__EXERCISE DIRECTIONS__
Line filter on the word "residues": copy each matching line from the entries.
******
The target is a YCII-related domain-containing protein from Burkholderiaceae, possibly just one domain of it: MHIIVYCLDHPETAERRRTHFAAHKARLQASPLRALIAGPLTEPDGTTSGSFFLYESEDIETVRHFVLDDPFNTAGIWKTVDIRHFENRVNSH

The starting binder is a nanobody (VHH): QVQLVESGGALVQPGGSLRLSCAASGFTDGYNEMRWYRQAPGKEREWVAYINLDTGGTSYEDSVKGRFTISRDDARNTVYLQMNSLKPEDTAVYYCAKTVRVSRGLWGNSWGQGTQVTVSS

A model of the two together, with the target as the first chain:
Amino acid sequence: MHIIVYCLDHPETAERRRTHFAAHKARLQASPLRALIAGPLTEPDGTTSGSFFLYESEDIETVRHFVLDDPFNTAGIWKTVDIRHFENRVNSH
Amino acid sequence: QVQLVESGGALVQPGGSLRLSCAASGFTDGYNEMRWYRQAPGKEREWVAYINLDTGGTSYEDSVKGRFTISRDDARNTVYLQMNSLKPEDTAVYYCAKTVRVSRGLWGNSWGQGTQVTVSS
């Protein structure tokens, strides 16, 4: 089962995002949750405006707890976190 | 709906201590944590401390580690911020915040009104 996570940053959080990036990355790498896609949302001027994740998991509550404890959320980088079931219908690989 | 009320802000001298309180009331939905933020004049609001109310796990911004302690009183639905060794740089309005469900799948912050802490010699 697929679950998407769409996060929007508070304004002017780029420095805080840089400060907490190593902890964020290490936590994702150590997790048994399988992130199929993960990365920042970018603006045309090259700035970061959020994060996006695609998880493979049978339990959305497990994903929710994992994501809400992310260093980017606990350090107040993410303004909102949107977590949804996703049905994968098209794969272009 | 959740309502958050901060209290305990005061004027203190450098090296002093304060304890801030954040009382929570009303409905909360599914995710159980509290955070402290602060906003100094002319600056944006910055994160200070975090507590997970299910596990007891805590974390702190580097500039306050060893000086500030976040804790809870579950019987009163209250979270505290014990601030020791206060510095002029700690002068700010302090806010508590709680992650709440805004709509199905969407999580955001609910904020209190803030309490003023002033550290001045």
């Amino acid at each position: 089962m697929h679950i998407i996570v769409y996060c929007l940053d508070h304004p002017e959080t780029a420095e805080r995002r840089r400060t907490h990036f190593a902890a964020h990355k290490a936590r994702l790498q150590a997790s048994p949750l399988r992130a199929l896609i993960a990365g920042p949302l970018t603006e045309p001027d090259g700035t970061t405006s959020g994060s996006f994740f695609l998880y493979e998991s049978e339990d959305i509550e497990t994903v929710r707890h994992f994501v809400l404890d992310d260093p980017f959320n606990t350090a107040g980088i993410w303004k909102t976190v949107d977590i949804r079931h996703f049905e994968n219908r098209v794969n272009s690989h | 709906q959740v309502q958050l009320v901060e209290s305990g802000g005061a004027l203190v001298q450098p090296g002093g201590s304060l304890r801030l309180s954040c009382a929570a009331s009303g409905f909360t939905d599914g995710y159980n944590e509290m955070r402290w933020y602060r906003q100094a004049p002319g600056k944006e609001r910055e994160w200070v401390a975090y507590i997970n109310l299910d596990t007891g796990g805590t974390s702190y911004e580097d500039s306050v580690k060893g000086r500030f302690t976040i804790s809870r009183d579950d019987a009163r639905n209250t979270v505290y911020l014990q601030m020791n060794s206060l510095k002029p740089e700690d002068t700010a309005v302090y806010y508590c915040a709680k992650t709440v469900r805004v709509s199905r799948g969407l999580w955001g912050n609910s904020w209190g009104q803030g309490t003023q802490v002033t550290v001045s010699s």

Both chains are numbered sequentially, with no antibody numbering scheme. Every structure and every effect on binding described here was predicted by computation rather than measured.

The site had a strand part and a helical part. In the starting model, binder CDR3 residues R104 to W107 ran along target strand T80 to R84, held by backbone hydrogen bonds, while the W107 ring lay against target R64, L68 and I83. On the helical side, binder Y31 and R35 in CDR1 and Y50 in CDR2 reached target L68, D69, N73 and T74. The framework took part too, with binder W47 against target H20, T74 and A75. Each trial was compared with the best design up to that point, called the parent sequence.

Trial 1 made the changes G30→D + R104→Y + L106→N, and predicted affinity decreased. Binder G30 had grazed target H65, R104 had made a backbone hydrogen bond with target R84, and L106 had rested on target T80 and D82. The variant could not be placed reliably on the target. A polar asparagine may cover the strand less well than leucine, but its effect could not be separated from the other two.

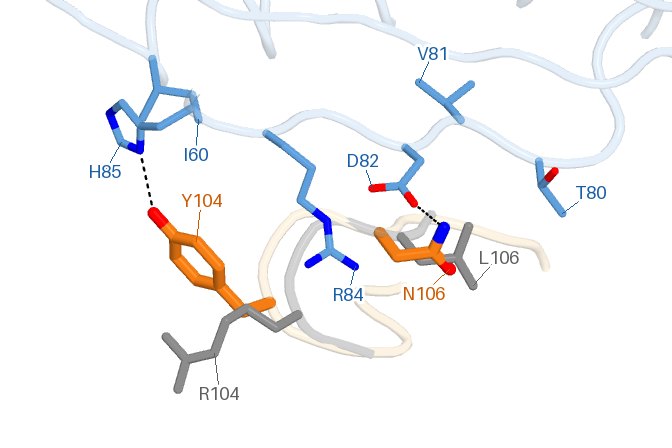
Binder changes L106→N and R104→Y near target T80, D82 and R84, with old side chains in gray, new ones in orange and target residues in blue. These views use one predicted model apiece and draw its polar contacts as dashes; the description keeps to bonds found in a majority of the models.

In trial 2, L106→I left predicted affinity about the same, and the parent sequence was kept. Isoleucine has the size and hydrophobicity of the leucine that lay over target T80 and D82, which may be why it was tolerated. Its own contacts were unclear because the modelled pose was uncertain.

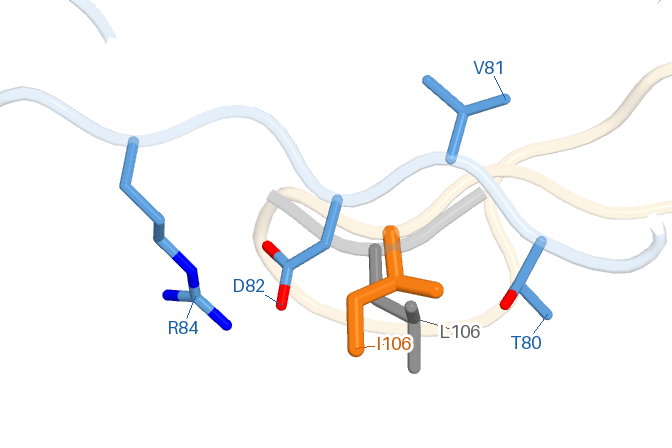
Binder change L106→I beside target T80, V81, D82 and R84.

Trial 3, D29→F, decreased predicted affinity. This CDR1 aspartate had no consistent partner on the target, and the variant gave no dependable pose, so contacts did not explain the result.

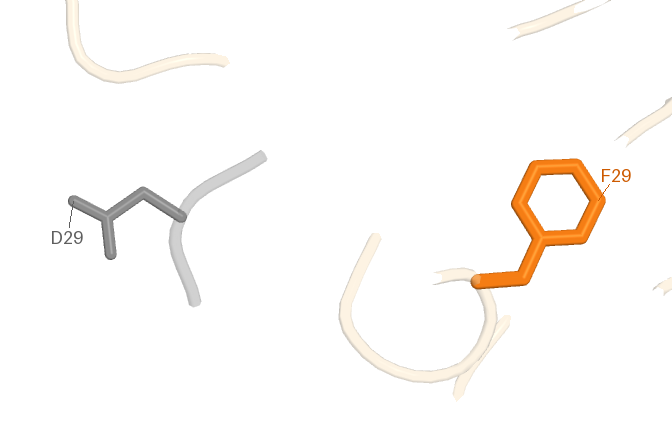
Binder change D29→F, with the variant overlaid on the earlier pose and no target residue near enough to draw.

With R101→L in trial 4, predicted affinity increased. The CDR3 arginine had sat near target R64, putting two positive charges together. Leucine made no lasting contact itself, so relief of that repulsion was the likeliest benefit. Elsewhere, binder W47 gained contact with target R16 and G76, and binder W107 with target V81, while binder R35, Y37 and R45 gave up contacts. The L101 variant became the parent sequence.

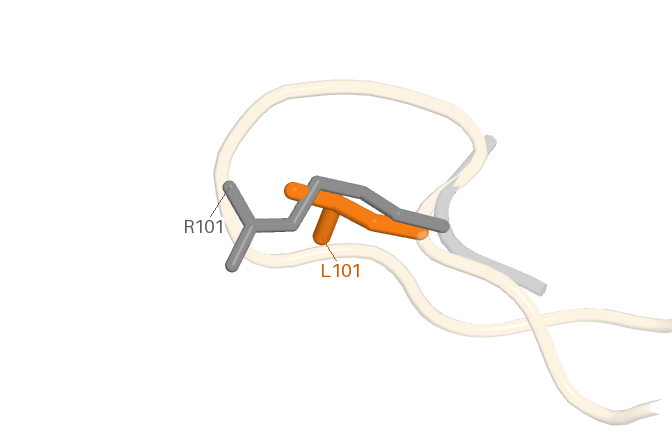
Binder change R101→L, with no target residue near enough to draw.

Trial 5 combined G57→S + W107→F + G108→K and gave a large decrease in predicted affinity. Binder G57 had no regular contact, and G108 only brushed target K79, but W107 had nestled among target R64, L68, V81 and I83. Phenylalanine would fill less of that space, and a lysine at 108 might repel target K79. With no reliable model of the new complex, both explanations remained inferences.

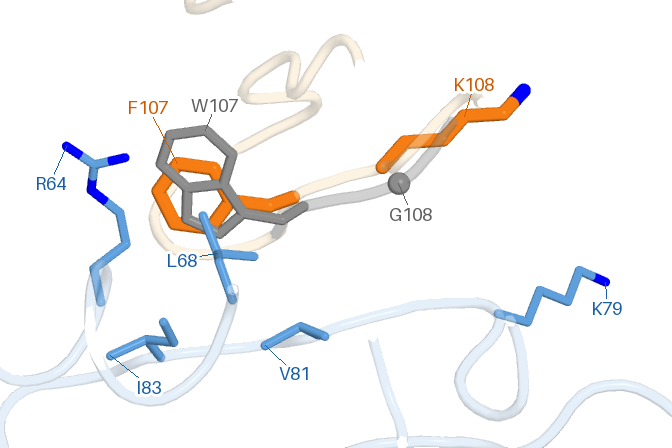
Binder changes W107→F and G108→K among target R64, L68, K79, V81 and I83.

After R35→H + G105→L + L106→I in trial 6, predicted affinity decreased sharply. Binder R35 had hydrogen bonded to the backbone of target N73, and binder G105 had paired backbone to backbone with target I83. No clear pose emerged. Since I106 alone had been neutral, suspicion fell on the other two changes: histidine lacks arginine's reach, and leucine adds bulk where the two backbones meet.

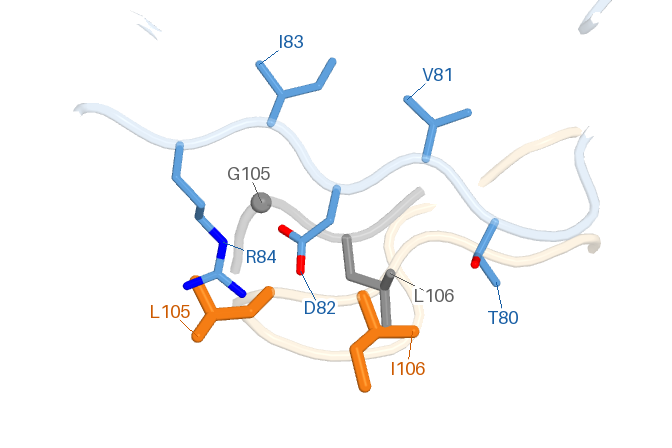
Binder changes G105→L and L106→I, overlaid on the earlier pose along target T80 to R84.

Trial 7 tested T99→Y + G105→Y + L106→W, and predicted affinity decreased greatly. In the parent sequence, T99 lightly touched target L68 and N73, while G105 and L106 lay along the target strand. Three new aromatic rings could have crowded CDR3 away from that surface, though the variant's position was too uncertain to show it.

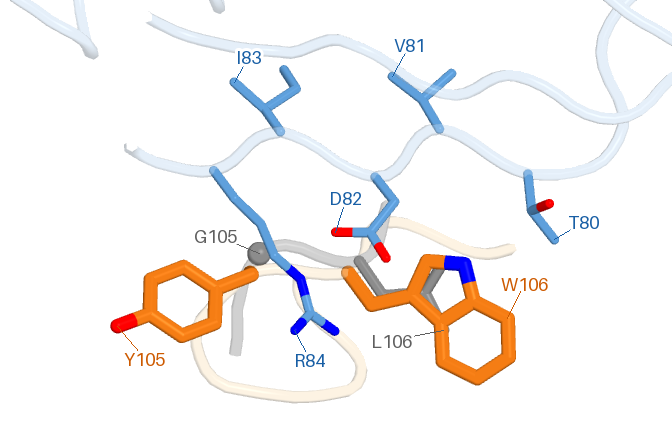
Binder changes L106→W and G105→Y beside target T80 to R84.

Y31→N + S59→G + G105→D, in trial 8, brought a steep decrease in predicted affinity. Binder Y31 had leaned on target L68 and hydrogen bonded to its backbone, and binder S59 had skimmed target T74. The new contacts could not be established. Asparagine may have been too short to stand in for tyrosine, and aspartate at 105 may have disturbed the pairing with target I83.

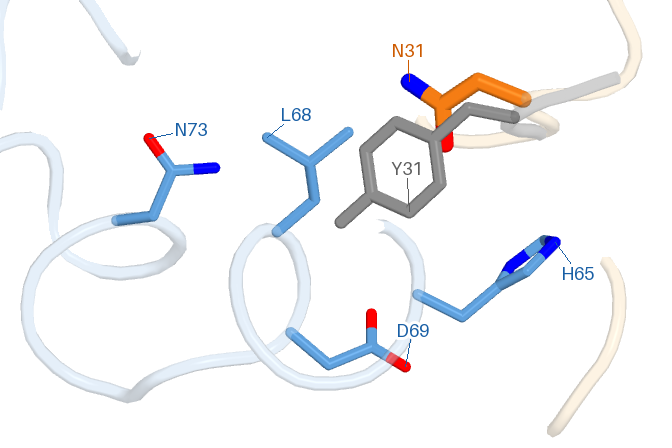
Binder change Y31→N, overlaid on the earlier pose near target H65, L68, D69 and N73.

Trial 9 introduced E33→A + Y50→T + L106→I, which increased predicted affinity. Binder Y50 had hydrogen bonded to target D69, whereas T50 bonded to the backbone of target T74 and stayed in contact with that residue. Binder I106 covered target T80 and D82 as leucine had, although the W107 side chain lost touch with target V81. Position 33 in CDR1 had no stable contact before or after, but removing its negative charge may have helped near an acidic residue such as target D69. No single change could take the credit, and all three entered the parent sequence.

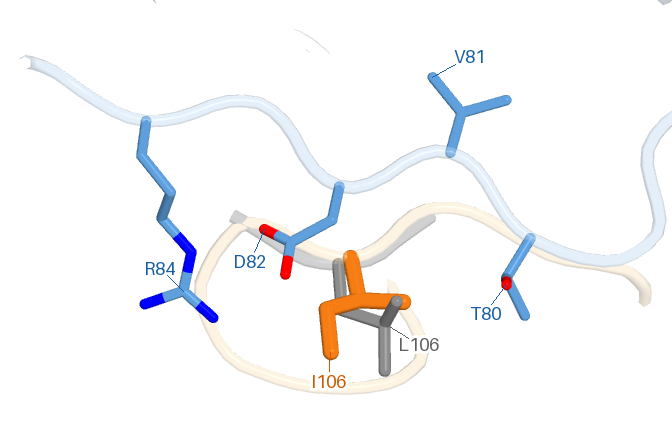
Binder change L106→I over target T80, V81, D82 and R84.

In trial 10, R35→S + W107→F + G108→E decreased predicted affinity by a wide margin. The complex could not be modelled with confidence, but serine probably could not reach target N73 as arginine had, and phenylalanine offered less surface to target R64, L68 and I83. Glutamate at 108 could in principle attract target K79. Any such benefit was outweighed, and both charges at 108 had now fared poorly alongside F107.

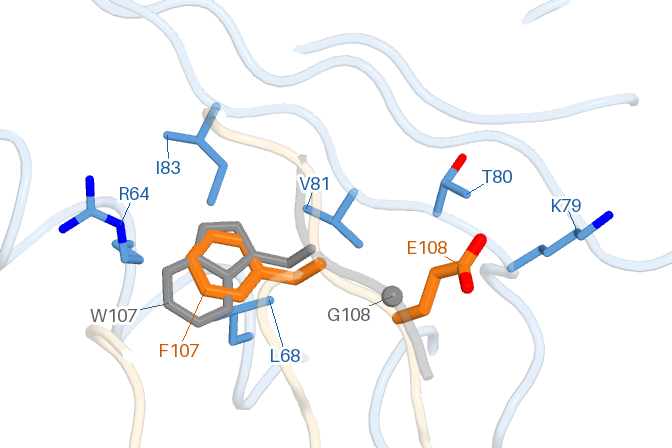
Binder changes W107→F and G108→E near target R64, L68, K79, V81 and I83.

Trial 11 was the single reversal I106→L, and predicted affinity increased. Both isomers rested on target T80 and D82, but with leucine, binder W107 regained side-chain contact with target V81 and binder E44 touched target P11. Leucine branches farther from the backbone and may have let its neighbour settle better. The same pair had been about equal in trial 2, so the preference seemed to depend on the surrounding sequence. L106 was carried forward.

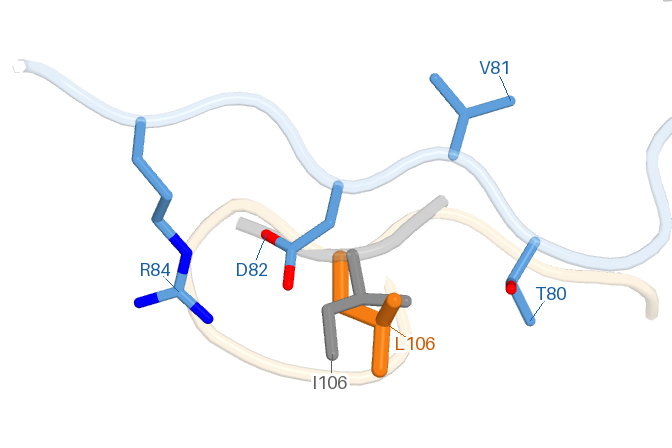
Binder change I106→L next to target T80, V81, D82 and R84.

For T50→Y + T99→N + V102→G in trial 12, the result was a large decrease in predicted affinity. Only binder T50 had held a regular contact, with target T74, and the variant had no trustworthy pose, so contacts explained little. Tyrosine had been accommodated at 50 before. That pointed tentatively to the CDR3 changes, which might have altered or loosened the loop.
******
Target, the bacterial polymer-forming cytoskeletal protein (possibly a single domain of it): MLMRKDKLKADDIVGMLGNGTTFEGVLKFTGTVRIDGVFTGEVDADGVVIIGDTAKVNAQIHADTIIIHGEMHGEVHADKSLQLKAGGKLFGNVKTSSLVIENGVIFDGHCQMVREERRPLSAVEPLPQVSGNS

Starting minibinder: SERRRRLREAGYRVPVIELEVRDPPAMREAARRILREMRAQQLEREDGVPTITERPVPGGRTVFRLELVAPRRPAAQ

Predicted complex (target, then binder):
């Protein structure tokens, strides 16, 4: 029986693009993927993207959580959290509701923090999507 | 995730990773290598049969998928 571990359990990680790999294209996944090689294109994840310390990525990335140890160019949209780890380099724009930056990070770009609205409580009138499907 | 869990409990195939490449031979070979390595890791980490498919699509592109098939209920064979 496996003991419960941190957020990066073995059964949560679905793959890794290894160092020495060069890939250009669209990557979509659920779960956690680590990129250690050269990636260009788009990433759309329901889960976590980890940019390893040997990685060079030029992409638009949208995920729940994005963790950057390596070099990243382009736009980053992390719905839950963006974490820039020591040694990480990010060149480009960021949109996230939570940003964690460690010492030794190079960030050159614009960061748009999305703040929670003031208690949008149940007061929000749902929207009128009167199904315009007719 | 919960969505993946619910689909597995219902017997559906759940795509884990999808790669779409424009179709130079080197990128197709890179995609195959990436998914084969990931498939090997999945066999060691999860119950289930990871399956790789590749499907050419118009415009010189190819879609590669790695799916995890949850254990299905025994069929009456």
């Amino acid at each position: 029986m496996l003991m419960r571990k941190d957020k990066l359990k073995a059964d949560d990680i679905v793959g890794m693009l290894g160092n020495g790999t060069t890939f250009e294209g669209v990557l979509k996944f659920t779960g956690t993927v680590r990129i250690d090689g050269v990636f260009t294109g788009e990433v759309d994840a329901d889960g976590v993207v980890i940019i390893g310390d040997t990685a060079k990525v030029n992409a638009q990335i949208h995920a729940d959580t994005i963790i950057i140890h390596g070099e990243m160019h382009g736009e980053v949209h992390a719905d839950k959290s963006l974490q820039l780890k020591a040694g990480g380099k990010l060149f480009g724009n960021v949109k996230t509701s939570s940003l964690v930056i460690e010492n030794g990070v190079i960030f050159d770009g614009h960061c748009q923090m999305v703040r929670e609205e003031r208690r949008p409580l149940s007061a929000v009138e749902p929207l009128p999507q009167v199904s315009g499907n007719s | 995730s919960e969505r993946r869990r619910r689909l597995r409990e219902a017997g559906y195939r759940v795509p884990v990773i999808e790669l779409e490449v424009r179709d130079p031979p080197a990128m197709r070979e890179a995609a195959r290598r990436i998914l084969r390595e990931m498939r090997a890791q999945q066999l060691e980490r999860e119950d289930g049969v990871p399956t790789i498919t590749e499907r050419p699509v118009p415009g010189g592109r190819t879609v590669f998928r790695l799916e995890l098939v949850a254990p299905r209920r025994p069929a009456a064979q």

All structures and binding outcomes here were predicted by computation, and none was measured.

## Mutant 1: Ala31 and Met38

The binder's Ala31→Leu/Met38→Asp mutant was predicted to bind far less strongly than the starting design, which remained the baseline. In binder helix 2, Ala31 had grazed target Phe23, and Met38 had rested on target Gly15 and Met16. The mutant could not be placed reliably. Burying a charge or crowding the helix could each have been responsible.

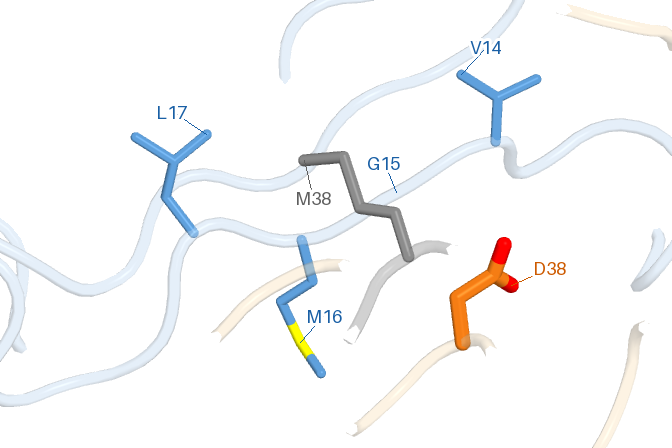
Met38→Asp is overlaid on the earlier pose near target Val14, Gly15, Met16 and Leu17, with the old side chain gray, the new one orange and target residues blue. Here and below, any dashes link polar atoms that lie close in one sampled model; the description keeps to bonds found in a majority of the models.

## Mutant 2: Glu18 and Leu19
******
__WRITTEN SOLUTION__
The site had a strand part and a helical part. In the starting model, binder CDR3 residues R104 to W107 ran along target strand T80 to R84, held by backbone hydrogen bonds, while the W107 ring lay against target R64, L68 and I83. On the helical side, binder Y31 and R35 in CDR1 and Y50 in CDR2 reached target L68, D69, N73 and T74. The framework took part too, with binder W47 against target H20, T74 and A75. Each trial was compared with the best design up to that point, called the parent sequence.
Binder changes L106→N and R104→Y near target T80, D82 and R84, with old side chains in gray, new ones in orange and target residues in blue. These views use one predicted model apiece and draw its polar contacts as dashes; the description keeps to bonds found in a majority of the models.
Met38→Asp is overlaid on the earlier pose near target Val14, Gly15, Met16 and Leu17, with the old side chain gray, the new one orange and target residues blue. Here and below, any dashes link polar atoms that lie close in one sampled model; the description keeps to bonds found in a majority of the models.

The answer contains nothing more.